*** Block opens ***
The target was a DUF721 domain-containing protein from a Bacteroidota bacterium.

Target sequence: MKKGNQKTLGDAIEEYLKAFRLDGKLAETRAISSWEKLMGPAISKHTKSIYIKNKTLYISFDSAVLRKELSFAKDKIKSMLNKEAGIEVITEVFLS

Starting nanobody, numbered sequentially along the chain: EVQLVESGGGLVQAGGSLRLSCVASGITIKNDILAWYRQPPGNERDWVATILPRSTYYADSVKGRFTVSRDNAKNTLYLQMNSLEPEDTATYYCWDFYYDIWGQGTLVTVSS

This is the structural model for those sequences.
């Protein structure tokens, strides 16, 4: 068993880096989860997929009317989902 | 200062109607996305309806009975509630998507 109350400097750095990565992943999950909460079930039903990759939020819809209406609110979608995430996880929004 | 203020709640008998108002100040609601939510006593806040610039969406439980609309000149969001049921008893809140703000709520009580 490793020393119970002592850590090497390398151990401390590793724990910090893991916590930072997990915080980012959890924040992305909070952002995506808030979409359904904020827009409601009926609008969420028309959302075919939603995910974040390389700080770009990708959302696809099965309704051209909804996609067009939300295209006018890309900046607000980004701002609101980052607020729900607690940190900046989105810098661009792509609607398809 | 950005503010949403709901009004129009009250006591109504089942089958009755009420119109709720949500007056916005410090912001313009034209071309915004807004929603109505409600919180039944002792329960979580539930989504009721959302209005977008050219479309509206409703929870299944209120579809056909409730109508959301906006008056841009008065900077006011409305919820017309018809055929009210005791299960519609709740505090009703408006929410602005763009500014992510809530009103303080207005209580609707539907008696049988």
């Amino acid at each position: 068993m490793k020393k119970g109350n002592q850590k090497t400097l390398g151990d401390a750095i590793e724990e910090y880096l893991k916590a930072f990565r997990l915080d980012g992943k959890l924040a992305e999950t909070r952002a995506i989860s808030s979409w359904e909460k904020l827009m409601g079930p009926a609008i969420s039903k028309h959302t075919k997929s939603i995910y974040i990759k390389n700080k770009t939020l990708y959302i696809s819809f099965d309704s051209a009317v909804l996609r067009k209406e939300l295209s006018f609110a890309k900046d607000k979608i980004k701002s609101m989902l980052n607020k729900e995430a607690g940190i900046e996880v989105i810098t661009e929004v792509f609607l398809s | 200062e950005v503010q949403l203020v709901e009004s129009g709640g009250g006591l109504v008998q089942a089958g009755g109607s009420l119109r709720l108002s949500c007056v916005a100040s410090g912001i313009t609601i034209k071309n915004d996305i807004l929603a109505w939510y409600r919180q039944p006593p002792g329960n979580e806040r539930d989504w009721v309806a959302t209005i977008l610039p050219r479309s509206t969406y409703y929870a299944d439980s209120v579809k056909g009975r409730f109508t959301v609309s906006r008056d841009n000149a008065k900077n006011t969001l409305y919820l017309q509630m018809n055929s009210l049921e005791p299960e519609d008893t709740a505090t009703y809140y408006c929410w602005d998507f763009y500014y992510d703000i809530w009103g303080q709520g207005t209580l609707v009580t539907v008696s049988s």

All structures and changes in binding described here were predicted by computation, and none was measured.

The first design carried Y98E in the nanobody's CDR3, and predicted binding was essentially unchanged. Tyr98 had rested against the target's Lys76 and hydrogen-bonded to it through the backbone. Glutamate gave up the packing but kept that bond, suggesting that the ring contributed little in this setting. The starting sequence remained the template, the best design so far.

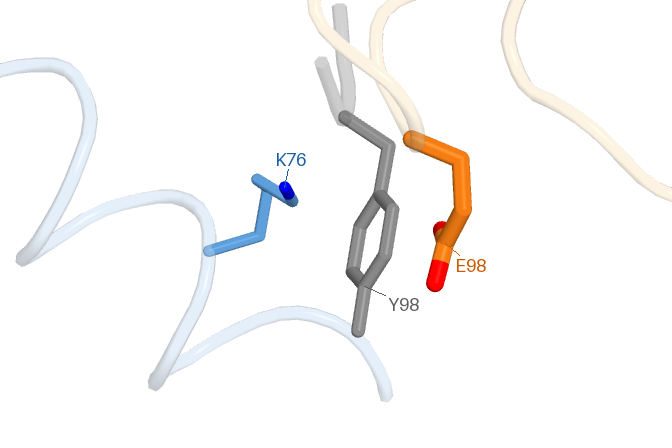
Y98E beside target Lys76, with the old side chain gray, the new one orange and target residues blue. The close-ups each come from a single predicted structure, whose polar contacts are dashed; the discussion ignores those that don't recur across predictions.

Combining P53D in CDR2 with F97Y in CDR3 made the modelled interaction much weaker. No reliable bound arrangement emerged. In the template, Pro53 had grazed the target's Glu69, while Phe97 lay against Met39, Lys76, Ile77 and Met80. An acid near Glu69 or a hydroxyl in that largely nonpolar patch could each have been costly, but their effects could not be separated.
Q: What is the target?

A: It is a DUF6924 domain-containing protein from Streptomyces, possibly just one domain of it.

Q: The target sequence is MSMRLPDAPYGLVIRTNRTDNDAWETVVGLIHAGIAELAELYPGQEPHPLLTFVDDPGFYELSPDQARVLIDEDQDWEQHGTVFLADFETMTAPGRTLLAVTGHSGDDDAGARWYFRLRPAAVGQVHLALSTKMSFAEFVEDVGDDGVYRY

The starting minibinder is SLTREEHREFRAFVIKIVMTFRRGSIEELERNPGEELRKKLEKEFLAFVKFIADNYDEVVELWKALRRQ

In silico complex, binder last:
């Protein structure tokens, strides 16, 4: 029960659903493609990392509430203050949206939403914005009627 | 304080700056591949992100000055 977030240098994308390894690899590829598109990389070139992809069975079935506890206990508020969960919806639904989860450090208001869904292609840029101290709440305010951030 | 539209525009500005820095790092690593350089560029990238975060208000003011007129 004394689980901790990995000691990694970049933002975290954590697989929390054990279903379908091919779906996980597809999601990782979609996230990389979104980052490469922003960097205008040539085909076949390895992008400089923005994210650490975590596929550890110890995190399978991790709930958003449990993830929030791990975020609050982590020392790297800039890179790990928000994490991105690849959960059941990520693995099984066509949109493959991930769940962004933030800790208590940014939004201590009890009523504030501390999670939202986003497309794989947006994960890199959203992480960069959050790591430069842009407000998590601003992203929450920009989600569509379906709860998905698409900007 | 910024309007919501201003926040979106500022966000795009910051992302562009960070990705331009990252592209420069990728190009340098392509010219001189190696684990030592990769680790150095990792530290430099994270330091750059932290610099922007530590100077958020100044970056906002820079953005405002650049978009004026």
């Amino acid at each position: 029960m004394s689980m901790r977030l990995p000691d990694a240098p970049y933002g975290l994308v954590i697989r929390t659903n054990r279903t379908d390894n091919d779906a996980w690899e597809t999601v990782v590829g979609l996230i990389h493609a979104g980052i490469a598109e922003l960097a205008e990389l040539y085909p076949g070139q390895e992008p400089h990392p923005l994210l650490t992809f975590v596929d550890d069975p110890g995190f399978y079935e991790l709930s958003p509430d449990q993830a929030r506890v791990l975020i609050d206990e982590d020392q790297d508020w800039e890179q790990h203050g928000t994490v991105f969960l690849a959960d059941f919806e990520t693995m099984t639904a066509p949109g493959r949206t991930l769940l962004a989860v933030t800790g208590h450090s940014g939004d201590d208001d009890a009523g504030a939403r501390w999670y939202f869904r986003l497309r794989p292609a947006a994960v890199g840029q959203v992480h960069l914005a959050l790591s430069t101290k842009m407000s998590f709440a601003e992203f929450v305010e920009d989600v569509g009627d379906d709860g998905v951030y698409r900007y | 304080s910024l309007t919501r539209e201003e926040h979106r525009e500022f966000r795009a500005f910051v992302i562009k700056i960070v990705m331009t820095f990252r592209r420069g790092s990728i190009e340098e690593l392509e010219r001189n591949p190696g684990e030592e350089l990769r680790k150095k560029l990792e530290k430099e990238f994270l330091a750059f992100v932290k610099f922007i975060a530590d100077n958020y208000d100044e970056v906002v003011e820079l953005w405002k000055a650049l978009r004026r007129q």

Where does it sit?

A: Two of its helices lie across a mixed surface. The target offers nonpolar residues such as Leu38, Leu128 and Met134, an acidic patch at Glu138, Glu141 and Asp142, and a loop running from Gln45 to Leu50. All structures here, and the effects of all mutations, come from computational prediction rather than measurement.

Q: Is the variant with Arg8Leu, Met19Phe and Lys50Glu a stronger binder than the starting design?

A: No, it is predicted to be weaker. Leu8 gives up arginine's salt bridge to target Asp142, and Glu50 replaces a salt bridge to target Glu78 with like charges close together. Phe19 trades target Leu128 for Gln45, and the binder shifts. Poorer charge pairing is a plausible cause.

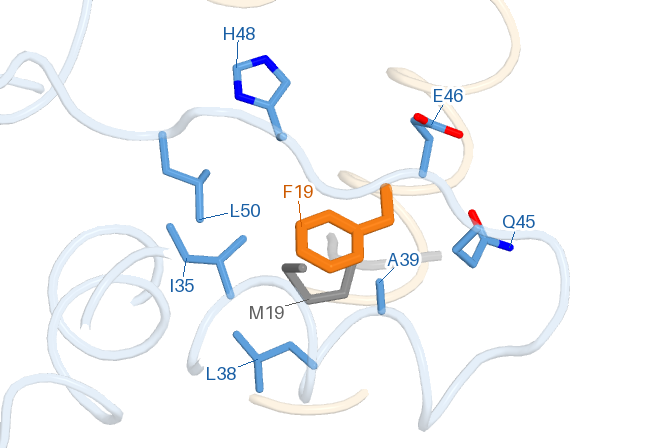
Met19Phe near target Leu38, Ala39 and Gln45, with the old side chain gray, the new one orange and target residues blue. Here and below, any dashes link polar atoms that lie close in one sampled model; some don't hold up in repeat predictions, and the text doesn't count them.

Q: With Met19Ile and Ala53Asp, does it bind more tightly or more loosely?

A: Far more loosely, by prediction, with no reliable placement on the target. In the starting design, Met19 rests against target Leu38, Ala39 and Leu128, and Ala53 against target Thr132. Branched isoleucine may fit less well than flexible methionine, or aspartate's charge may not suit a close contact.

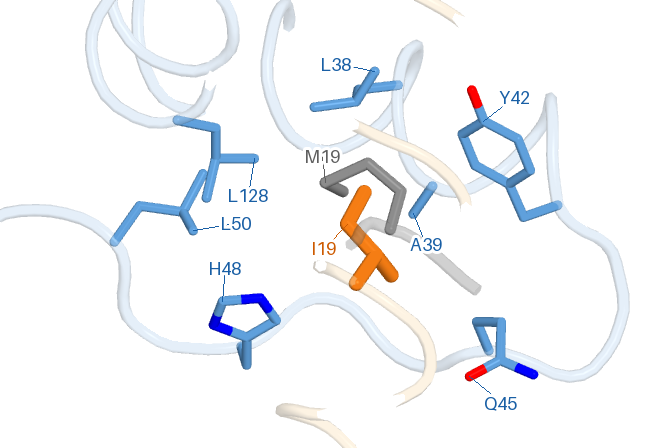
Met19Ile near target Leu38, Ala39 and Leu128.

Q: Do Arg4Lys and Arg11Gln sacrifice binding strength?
*** Block closes ***
• _WHAT IS EXPECTED_
Go through the data line by line and say how many lines contain "structures". Give the number alone.

• _ANSWER TO THE PROBLEM_
2